137 00:15:21.470 ⇒ 00:15:23.649 Henry Zhao: Also, messaged you tips.
138 00:15:24.110 ⇒ 00:15:29.639 Henry Zhao: on… 11.25 at 3.15 p.m. Eastern.
139 00:15:29.820 ⇒ 00:15:41.320 Henry Zhao: I don’t know what time zone you’re in, so I just… just put Easton. Okay? And let me know if you have any questions. This, since you’re not… this is new to you, it might take you more points, so… you can just change… change it to whatever you need to change it to.
140 00:15:41.610 ⇒ 00:15:44.620 Casie Aviles: Okay, will the due date be the same here, or…
141 00:15:45.570 ⇒ 00:15:46.790 Henry Zhao: Will it be the same web?
142 00:15:47.050 ⇒ 00:15:48.209 Casie Aviles: Did you date?
143 00:15:49.700 ⇒ 00:16:00.150 Henry Zhao: I don’t think it’s that urgent. I just put tomorrow since Thanksgiving starts tomorrow, and they probably want to have some indicator before, like, they come back from Black Friday.
144 00:16:00.650 ⇒ 00:16:01.620 Casie Aviles: Okay, okay.
145 00:16:04.160 ⇒ 00:16:04.640 Casie Aviles: Alright.
146 00:16:04.640 ⇒ 00:16:09.990 Henry Zhao: Yeah. If you are stuck, just let me know if you have any questions, that might help you get it done faster.
147 00:16:10.700 ⇒ 00:16:12.609 Casie Aviles: Sure, sure. Okay. Thank you.
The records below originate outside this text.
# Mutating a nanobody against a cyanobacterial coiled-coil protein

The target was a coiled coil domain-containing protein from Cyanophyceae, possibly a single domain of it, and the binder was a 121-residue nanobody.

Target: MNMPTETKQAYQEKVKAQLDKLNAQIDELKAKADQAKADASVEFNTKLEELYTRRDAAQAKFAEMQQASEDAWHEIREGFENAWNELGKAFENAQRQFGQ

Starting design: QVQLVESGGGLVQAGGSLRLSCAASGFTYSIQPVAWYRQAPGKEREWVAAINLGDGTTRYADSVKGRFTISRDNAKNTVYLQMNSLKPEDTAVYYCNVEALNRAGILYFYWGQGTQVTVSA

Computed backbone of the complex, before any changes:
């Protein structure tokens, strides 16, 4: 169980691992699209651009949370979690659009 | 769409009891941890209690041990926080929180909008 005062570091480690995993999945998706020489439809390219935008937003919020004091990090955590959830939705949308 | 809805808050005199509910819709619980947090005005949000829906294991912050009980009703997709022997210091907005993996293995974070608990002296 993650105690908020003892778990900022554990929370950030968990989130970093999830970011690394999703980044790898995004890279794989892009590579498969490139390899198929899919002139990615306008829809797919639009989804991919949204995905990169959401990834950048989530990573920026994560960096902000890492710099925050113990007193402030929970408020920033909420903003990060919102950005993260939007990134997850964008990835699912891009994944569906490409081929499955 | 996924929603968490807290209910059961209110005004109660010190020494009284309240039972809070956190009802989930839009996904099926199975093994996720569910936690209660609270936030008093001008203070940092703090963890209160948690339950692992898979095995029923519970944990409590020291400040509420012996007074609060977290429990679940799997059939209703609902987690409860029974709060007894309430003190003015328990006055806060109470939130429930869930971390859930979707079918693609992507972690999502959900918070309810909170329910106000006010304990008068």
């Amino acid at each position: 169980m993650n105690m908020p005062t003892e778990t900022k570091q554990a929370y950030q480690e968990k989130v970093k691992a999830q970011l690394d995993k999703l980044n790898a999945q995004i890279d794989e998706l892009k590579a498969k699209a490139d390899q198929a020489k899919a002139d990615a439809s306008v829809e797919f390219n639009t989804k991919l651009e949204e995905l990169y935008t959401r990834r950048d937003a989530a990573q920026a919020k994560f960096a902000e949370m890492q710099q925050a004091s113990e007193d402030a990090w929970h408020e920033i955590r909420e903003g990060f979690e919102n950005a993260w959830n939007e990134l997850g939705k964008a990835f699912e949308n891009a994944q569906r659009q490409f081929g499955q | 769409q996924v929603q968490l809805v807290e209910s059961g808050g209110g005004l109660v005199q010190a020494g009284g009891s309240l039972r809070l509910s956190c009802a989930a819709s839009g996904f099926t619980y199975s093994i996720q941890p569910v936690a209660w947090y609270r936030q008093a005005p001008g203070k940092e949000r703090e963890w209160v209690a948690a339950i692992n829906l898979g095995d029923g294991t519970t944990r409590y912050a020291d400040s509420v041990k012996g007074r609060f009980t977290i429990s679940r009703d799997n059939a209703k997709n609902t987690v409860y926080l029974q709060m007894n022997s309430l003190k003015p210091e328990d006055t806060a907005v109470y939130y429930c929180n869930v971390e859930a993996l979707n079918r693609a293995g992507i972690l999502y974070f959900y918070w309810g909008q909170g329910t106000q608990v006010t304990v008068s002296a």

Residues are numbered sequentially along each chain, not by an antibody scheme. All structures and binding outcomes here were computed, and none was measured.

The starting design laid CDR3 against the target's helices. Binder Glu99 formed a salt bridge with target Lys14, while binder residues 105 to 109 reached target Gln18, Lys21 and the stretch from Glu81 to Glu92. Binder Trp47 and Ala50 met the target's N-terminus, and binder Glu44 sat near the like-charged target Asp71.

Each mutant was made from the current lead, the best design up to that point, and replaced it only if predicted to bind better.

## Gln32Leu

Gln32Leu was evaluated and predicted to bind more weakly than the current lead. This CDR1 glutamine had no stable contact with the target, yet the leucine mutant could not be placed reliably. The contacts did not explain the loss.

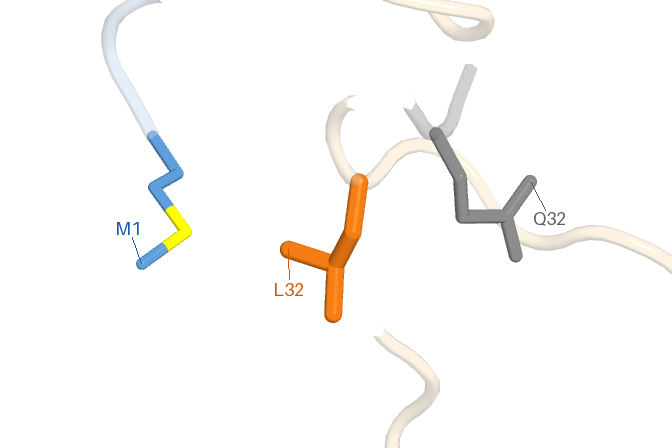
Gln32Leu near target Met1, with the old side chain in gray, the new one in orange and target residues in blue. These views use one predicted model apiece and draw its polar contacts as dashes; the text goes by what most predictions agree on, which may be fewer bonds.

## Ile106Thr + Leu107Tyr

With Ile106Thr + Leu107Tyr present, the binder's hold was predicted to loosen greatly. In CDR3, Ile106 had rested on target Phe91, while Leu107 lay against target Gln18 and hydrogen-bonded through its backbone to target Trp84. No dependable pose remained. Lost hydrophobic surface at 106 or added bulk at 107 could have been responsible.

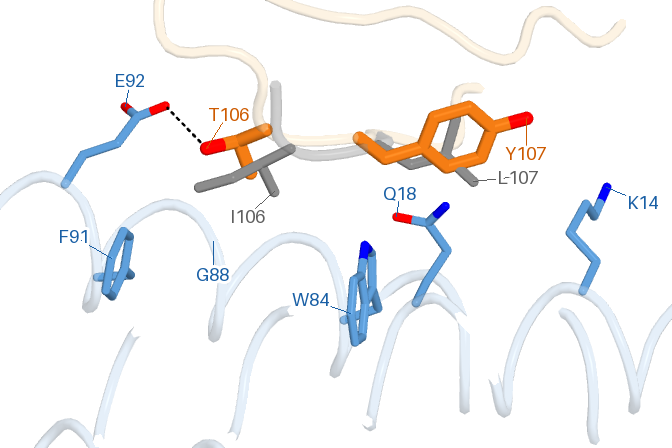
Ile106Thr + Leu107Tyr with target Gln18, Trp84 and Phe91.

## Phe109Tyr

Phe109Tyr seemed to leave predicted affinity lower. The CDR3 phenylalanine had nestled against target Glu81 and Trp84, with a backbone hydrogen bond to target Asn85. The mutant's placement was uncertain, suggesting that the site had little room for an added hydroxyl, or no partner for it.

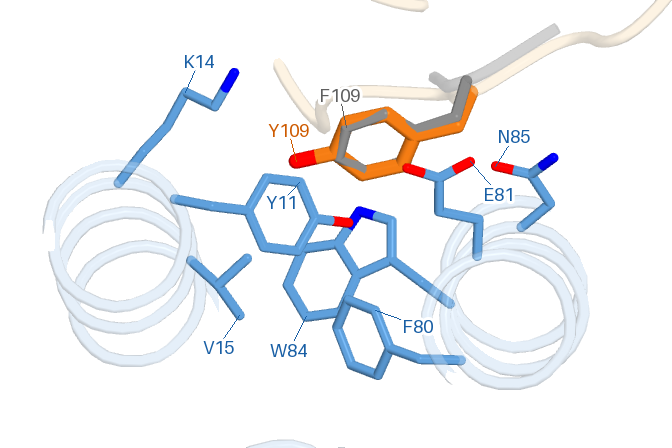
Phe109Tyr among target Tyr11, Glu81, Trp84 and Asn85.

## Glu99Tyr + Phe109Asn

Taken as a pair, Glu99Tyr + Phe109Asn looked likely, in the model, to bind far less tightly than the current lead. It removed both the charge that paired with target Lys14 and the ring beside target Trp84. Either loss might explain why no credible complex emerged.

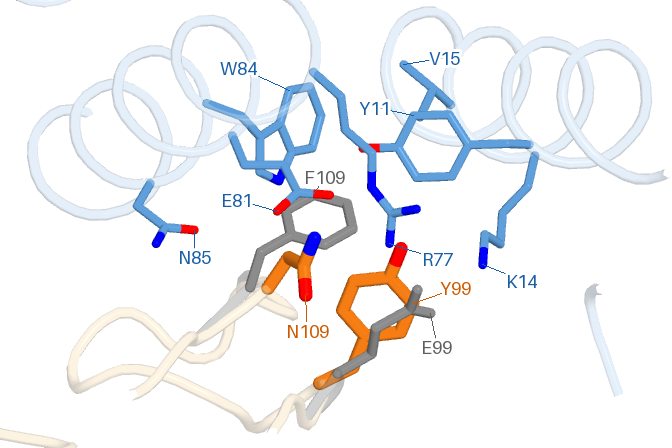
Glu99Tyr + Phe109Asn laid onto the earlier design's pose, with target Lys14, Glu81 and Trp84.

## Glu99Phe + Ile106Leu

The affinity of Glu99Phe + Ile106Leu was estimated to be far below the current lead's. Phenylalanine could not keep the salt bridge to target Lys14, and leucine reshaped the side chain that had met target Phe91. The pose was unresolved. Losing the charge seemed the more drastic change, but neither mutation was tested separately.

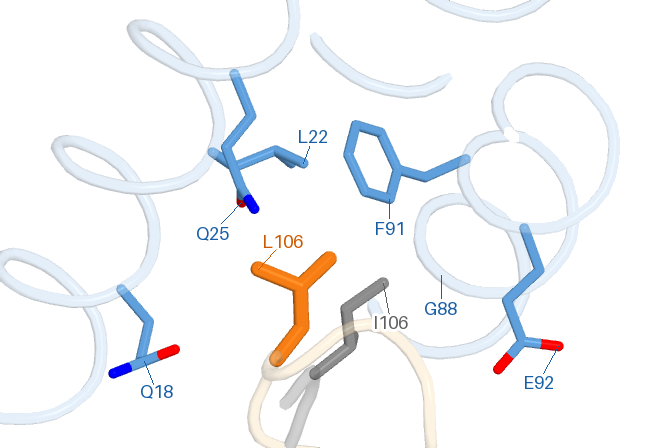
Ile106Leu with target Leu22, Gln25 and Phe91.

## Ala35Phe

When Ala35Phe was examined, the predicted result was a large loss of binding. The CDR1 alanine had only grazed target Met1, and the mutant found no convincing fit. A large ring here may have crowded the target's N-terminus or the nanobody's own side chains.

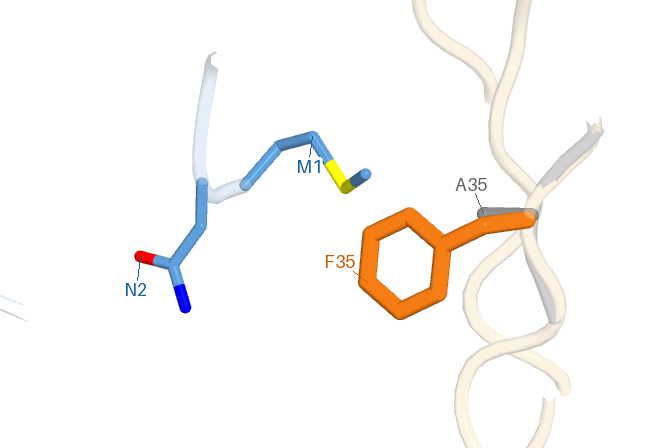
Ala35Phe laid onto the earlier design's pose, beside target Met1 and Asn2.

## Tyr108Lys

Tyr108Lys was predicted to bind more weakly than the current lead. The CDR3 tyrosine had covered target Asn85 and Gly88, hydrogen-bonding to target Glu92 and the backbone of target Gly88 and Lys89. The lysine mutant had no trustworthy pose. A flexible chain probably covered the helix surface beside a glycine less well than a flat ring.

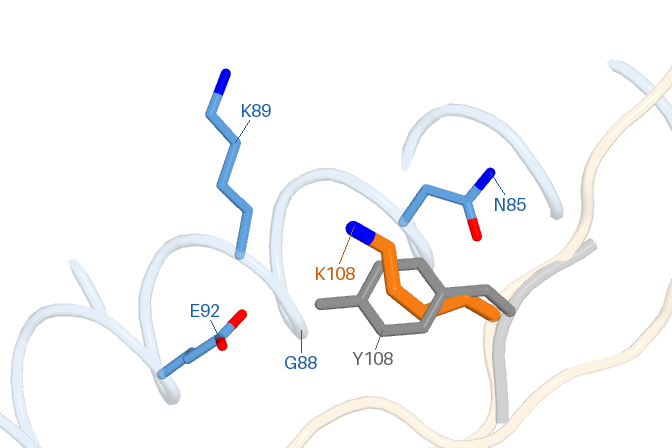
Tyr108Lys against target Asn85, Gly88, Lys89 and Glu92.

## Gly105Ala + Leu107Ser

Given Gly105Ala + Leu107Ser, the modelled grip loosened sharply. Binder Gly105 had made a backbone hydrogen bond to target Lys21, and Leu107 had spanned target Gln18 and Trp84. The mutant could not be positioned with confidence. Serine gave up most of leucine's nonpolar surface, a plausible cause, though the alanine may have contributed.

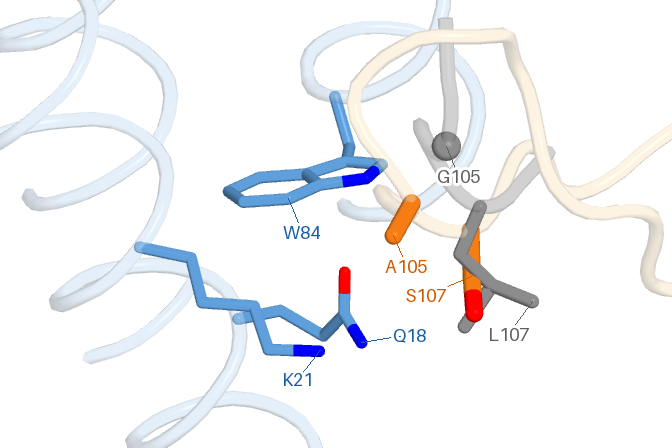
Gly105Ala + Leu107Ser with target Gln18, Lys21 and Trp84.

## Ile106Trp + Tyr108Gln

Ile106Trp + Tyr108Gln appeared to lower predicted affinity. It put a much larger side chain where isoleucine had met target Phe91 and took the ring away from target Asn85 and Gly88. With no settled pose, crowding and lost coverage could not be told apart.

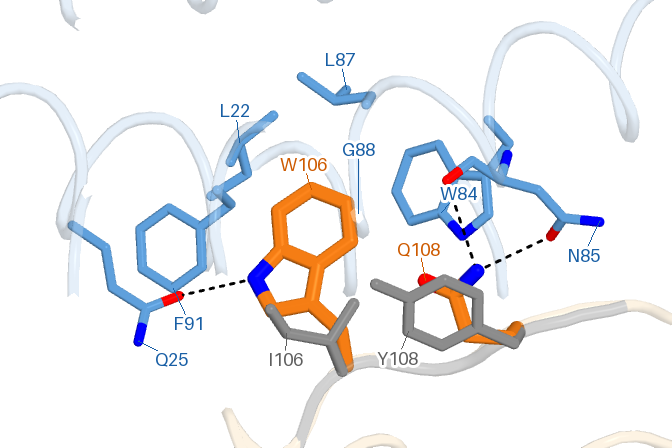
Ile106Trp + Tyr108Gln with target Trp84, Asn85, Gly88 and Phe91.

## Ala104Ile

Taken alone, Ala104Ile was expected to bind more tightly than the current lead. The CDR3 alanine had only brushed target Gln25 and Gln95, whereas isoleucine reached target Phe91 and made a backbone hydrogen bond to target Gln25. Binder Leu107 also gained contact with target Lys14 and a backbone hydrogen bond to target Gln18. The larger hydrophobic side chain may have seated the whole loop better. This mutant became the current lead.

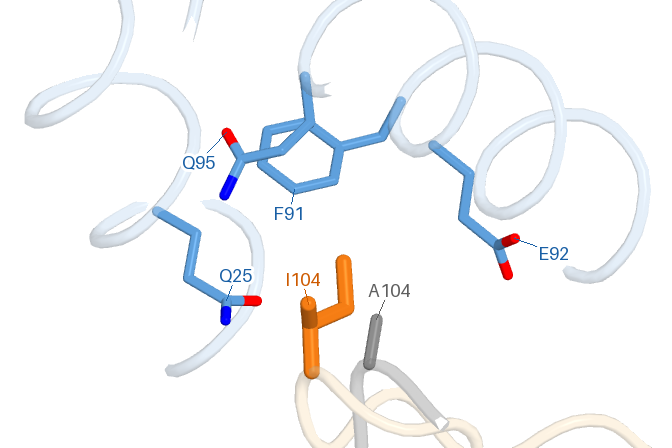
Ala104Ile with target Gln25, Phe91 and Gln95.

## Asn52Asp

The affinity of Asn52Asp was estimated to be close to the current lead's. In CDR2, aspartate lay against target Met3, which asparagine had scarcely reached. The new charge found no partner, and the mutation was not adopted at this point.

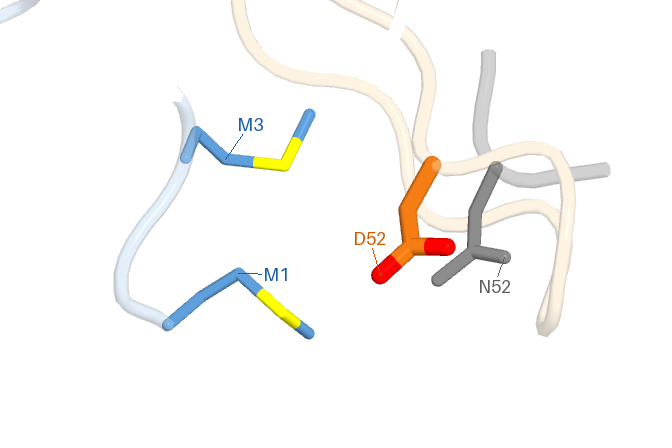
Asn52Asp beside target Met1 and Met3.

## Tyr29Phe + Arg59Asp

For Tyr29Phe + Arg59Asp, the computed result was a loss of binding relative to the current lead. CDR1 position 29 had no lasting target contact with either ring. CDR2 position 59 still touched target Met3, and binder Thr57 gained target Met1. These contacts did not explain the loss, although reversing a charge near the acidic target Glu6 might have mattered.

148 00:16:12.610 ⇒ 00:16:19.100 Henry Zhao: You can also ask Awayish, because he works a lot with the Catalyst data. He’s the one that actually knows about, like, what we should be paying, what we shouldn’t be paying.
149 00:16:19.230 ⇒ 00:16:20.750 Henry Zhao: And how that stuff gets tracked.
150 00:16:21.780 ⇒ 00:16:22.690 Casie Aviles: Okay.
151 00:16:24.080 ⇒ 00:16:24.750 Henry Zhao: Okay?
152 00:16:25.290 ⇒ 00:16:26.710 Henry Zhao: Rash, or whatever, you can ask me.
153 00:16:28.460 ⇒ 00:16:30.260 Casie Aviles: Okay, thank you, Henry.
154 00:16:30.260 ⇒ 00:16:32.890 Henry Zhao: Okay, no problem, thank you for helping out with the analysis.
155 00:16:33.320 ⇒ 00:16:34.360 Casie Aviles: Okay, yeah.
156 00:16:34.700 ⇒ 00:16:35.430 Henry Zhao: Take care.
157 00:16:35.550 ⇒ 00:16:36.250 Henry Zhao: Bye-bye.